Wen City in winter makes everything look cleaner than it is, glass buildings, quiet streets, warm lights behind windows, and from the outside, Lu Manman and Wen Yun fit right into that picture. He is respected, careful with his image, the kind of man others mention with approval. She is his wife, steady and composed, someone who learned early how to keep things looking normal even when she is not entirely sure they are.
Lately, normal has started to feel off.
Small things first, missed conversations, long silences that do not need explaining, a distance that grows without announcing itself. Still, she tells herself it is probably just stress, work, routine, the usual reasons people give when they do not want to look too closely.
A hospital visit changes nothing on the surface, until she brings home a report she never gets to properly share.
She walks into her own house expecting a simple moment, maybe a quiet conversation, instead she sees enough to understand that the life she has been living has been carefully arranged rather than shared. Wen Yun does not even bother hiding it for long, the version of him standing there feels unfamiliar, almost detached, as if the past seven years were just paperwork completed and filed away.

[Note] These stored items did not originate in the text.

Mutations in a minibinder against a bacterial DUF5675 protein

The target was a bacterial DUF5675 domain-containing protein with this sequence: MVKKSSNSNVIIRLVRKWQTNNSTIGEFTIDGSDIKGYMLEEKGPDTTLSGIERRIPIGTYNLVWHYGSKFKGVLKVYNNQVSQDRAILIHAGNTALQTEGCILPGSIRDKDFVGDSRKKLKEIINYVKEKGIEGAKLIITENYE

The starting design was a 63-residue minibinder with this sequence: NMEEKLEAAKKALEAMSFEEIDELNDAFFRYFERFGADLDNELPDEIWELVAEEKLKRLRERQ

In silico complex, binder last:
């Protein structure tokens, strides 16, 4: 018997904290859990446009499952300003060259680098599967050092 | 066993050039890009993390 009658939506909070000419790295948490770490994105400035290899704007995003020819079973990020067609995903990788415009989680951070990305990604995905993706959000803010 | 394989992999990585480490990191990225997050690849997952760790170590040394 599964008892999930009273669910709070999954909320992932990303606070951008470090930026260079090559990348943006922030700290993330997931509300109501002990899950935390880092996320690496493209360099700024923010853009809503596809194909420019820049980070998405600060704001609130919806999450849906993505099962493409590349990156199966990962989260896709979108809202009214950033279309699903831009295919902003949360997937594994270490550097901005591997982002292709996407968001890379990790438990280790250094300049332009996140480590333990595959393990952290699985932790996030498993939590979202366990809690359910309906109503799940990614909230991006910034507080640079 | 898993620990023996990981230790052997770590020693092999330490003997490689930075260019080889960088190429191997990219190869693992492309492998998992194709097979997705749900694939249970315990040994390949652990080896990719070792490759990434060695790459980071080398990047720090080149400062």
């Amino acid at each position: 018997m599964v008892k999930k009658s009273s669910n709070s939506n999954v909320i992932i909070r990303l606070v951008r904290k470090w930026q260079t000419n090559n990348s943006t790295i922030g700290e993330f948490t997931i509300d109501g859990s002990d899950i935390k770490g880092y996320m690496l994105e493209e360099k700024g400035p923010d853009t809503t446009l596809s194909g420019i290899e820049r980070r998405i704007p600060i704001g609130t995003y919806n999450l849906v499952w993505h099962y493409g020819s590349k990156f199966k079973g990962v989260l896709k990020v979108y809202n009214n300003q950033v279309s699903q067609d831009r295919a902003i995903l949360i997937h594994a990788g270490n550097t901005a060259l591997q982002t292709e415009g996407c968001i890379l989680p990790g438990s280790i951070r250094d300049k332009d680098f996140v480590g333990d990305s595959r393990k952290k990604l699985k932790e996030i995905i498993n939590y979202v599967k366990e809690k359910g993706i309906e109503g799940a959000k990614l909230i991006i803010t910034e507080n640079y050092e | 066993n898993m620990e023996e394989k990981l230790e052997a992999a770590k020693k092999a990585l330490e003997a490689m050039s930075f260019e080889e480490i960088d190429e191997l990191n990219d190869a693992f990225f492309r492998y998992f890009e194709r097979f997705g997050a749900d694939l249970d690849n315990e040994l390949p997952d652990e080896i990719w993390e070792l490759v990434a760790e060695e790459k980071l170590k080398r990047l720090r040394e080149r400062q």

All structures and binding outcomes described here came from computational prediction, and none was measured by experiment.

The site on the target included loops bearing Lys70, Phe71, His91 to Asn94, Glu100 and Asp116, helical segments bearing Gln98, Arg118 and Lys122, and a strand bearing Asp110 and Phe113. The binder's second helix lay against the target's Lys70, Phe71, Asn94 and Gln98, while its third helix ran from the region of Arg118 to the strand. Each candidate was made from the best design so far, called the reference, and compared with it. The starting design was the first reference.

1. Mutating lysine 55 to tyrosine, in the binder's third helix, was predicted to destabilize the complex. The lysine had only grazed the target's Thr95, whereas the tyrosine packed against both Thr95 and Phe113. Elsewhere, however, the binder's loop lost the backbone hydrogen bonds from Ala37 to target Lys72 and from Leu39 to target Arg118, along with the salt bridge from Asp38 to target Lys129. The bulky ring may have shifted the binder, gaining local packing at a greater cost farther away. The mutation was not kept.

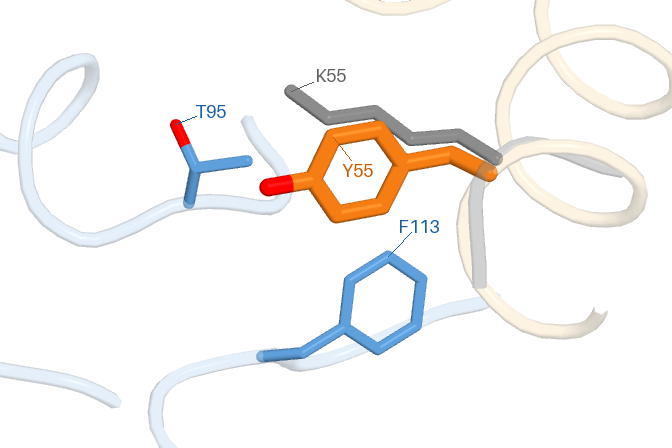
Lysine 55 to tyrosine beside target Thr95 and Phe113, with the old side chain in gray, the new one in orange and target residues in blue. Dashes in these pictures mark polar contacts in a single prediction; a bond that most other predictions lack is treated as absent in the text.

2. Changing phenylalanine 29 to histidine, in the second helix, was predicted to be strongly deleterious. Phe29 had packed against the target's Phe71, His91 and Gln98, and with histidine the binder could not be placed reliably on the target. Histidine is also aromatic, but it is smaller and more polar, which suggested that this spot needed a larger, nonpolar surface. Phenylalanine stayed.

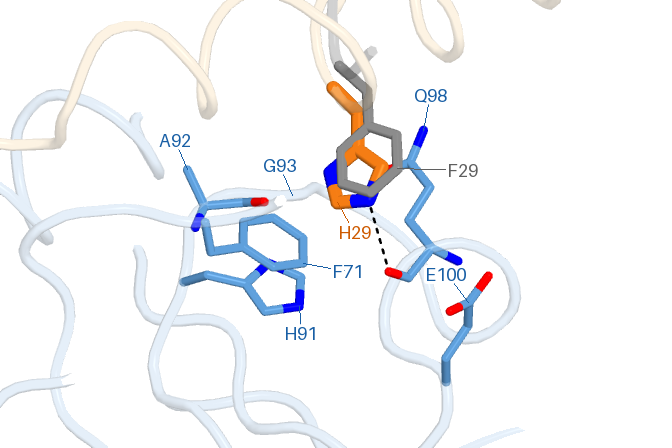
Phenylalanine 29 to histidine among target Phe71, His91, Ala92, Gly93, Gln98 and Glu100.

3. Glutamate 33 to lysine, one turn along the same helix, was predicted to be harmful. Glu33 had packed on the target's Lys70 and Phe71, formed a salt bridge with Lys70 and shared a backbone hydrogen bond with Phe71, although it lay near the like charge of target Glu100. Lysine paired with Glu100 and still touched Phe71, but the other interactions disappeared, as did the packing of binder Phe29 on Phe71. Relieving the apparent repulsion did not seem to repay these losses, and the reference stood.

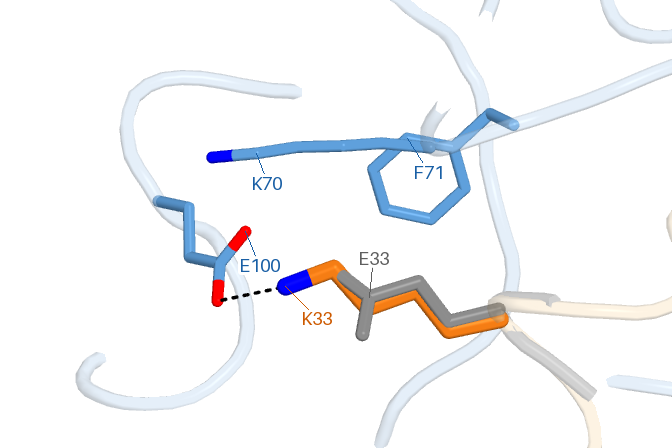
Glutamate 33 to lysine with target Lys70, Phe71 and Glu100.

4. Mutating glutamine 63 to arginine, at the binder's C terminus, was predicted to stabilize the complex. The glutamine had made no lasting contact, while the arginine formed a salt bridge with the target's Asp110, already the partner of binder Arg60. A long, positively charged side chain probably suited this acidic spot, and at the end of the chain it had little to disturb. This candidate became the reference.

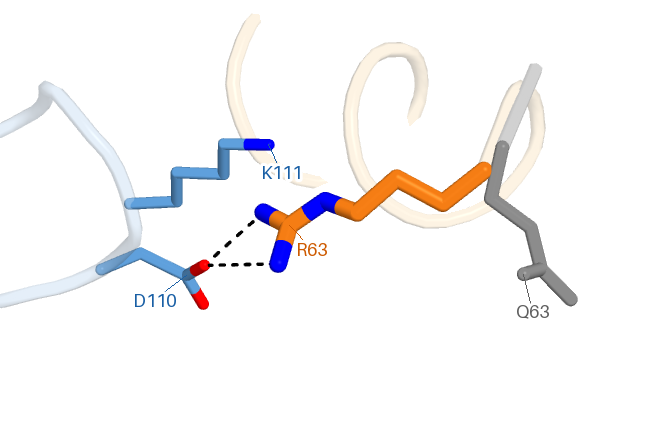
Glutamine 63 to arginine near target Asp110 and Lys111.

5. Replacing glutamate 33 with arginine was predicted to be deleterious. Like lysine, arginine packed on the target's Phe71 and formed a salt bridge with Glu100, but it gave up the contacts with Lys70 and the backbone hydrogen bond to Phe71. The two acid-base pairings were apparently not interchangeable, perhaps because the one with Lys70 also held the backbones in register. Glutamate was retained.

What follows is not loud, there are no dramatic arguments, just a finality in the way she is spoken to, as if she has already been accounted for and removed from consideration.
She leaves the villa without clarity, only weight, only the strange feeling that everything she thought she understood was built on something she never agreed to.
The road outside is wet, headlights blur through the cold air, and somewhere between leaving and thinking, the world goes dark.
When she opens her eyes again, time is not where it should be.